Jhonny Cubero

Personal information
- Full name: Jhonny Cubero Quesada
- Date of birth: February 23, 1976 (age 50)
- Place of birth: Grecia, Costa Rica
- Height: 1.75 m (5 ft 9 in)
- Position: Striker

Team information
- Current team: Coatepeque

Youth career
- Pococí 2000

Senior career*
- Years: Team / Apps / (Gls)
- 1996–1997: Puntarenas / 18 / (6)
- 1997–2001: Alajuelense / 66 / (28)
- 2001–2002: → San Carlos (loan) / 33 / (19)
- 2002: Alajuelense / 2 / (0)
- 2003–2006: Comunicaciones /  / (49)
- 2006–2010: Xelajú
- 2010: Santos de Guápiles / 6 / (2)
- 2010–2012: Suchitepéquez
- 2011: → Mictlán (loan) / 22 / (7)
- 2012: Deportivo Ayutla
- 2013: Juventud Escuintleca / 16 / (3)
- 2013–2014: Coatepeque / 13 / (1)

International career^{‡}
- 2005–2007: Costa Rica / 5 / (0)

= Jhonny Cubero =

Costa Rican footballer (born 1976)

 Jhonny Cubero Quesada (born 23 March 1976 in Grecia) is a Costa Rican professional footballer who last played for Coatepeque in Guatemala.

==Club career==
A much-travelled forward, Cubero made his professional debut on 23 March 1996 for Puntarenas against Municipal Goicochea and spent the first seasons of his career at Costa Rican sides Puntarenas, Alajuelense and San Carlos for whom he scored 19 in the 2002 season before moving abroad to play in Guatemala for over 10 years. He won the 2007 Clausura title with Xelajú.

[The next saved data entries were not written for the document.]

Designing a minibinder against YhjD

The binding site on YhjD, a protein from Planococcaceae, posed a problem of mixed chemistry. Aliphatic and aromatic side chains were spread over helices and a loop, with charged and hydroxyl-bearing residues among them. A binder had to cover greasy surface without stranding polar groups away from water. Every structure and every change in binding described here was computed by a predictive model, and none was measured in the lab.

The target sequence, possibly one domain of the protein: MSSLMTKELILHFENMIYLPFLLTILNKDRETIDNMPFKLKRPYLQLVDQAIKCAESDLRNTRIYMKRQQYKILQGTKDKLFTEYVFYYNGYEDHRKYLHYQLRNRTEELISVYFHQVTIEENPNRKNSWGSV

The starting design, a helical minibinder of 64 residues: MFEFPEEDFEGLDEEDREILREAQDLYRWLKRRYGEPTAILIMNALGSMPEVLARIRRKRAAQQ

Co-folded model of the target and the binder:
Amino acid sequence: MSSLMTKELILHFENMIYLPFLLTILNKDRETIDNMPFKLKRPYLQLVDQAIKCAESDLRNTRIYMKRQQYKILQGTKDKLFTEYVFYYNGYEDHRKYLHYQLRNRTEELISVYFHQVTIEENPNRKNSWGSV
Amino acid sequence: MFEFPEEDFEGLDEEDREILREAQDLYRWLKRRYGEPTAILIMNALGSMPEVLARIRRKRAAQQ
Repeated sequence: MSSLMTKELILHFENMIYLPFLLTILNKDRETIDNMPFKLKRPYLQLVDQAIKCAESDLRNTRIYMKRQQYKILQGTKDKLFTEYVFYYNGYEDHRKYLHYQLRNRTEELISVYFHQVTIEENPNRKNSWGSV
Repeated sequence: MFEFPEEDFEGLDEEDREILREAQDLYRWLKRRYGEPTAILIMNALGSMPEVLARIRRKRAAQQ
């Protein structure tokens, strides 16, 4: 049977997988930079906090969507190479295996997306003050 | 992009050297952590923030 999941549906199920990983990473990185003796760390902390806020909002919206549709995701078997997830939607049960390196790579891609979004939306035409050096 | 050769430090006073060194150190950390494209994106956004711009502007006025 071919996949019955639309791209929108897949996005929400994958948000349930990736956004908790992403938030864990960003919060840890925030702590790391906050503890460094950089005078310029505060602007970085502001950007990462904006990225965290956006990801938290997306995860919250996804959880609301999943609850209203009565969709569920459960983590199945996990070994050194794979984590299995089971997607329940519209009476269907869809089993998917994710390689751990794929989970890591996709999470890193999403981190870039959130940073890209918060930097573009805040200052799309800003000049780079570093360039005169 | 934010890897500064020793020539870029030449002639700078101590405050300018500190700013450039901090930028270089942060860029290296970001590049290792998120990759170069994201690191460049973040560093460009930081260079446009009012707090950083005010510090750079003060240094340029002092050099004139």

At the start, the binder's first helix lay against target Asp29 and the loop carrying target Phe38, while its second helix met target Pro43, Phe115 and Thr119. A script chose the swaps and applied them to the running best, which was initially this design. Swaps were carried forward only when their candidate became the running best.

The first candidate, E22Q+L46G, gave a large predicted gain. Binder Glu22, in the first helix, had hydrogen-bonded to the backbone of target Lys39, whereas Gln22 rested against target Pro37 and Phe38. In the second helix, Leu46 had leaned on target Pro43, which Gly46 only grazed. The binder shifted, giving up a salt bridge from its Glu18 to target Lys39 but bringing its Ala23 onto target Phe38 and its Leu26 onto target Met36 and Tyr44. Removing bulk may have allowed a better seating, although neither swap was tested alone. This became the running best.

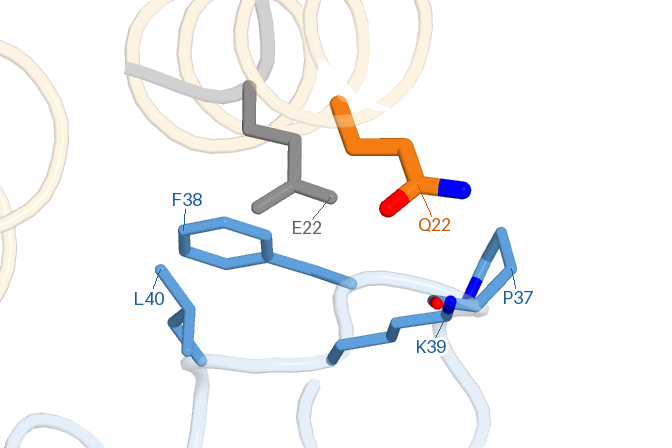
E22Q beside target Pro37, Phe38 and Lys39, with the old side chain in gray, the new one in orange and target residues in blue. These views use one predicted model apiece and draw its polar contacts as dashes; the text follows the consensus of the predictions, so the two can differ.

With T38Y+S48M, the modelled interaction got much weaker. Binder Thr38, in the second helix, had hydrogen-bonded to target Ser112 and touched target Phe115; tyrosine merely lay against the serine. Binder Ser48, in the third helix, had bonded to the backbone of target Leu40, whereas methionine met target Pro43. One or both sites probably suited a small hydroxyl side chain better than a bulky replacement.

In June 2010 Cubero returned to his native Costa Rica but in September 2010 he was released by Santos de Guápiles for alleged indiscipline. He then returned to Guatemala and was snapped up by Suchitepéquez.

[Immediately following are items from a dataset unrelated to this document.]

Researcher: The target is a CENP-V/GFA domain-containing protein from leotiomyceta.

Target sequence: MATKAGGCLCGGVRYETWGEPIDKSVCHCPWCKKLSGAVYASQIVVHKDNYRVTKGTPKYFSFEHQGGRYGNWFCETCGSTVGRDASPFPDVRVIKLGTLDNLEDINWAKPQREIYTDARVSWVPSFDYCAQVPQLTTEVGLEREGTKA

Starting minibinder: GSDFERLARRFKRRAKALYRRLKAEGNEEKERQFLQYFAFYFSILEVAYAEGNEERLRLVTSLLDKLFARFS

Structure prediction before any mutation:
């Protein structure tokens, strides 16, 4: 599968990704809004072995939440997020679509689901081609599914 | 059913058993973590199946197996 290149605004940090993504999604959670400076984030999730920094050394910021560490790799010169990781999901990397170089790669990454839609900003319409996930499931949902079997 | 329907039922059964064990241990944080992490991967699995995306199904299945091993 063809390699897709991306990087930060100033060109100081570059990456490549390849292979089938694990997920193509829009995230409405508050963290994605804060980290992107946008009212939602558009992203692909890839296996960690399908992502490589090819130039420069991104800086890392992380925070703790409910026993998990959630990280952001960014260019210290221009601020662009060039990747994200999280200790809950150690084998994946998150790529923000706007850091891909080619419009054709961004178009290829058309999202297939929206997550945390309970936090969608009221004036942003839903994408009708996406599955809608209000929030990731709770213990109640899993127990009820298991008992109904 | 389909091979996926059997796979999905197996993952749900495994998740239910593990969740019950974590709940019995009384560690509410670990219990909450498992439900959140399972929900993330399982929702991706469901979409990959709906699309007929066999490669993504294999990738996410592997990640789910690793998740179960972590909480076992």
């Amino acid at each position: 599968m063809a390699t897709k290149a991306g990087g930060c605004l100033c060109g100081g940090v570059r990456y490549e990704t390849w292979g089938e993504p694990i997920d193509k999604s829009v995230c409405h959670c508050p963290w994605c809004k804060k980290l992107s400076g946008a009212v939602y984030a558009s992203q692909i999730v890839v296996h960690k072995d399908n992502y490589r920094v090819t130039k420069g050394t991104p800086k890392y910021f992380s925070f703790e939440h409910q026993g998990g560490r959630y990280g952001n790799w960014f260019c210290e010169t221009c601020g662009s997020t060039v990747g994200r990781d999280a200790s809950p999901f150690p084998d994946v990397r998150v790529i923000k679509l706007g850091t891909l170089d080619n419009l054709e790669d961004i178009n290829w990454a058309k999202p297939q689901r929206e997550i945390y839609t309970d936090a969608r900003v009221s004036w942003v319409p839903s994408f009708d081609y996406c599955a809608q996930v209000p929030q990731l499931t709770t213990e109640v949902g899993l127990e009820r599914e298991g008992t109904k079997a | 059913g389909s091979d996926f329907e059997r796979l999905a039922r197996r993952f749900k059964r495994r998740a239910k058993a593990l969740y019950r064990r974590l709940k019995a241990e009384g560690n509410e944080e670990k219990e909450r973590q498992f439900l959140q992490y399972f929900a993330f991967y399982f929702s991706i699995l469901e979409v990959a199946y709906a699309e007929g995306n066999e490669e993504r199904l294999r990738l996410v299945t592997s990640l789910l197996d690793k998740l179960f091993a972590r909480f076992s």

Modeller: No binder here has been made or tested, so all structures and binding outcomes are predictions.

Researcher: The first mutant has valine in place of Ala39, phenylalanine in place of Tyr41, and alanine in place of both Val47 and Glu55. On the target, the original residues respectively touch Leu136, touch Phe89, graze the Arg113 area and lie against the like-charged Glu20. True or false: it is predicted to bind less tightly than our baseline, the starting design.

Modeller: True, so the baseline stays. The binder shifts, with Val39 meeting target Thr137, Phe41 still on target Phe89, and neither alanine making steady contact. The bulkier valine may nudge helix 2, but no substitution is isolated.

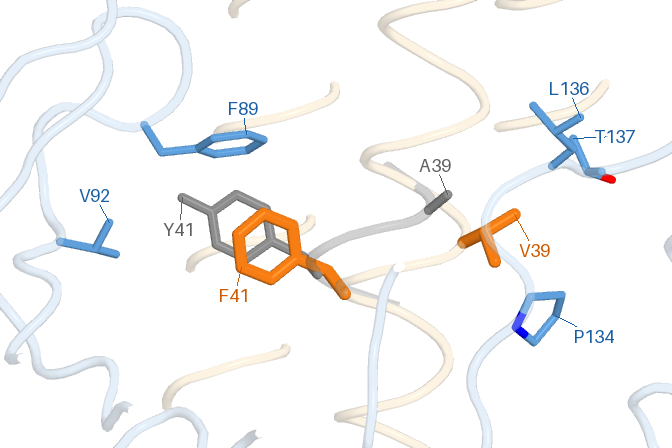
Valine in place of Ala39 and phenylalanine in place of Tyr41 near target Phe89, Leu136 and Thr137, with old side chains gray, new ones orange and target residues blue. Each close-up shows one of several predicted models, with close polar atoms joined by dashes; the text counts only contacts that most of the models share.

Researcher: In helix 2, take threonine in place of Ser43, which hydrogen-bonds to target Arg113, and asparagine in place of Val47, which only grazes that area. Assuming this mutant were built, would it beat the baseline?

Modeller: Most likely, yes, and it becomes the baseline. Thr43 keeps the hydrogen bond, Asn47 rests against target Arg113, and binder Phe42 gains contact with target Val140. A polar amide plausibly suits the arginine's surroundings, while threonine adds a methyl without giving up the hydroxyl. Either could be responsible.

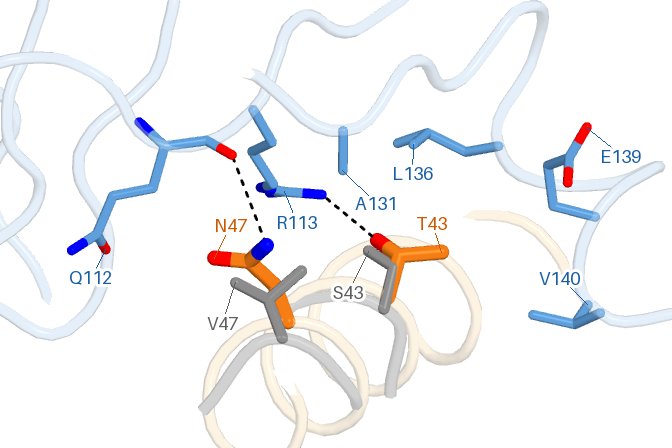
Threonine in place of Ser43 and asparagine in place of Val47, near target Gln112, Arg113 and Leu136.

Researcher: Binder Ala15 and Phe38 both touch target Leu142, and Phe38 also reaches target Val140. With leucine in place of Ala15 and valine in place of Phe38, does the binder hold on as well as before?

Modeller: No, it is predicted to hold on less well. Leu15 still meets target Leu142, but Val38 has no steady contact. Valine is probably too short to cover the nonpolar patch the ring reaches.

In August 2012 he signed for Guatemalan second division side Deportivo Ayutla, he joined Juventud Escuintleca for the 2013 Clausura and moved to Coatepeque in September 2013.

==International career==
Cubero has made five appearances for the Costa Rica national football team, his debut coming in a friendly against Ecuador on February 16, 2005. He made two substitute appearances at the UNCAF Nations Cup 2005 and two substitute appearances at the 2007 CONCACAF Gold Cup.

==Personal life==
Cubero is a son of former Costa Rican international José Pepe Cubero. He has become a Guatemalan citizen.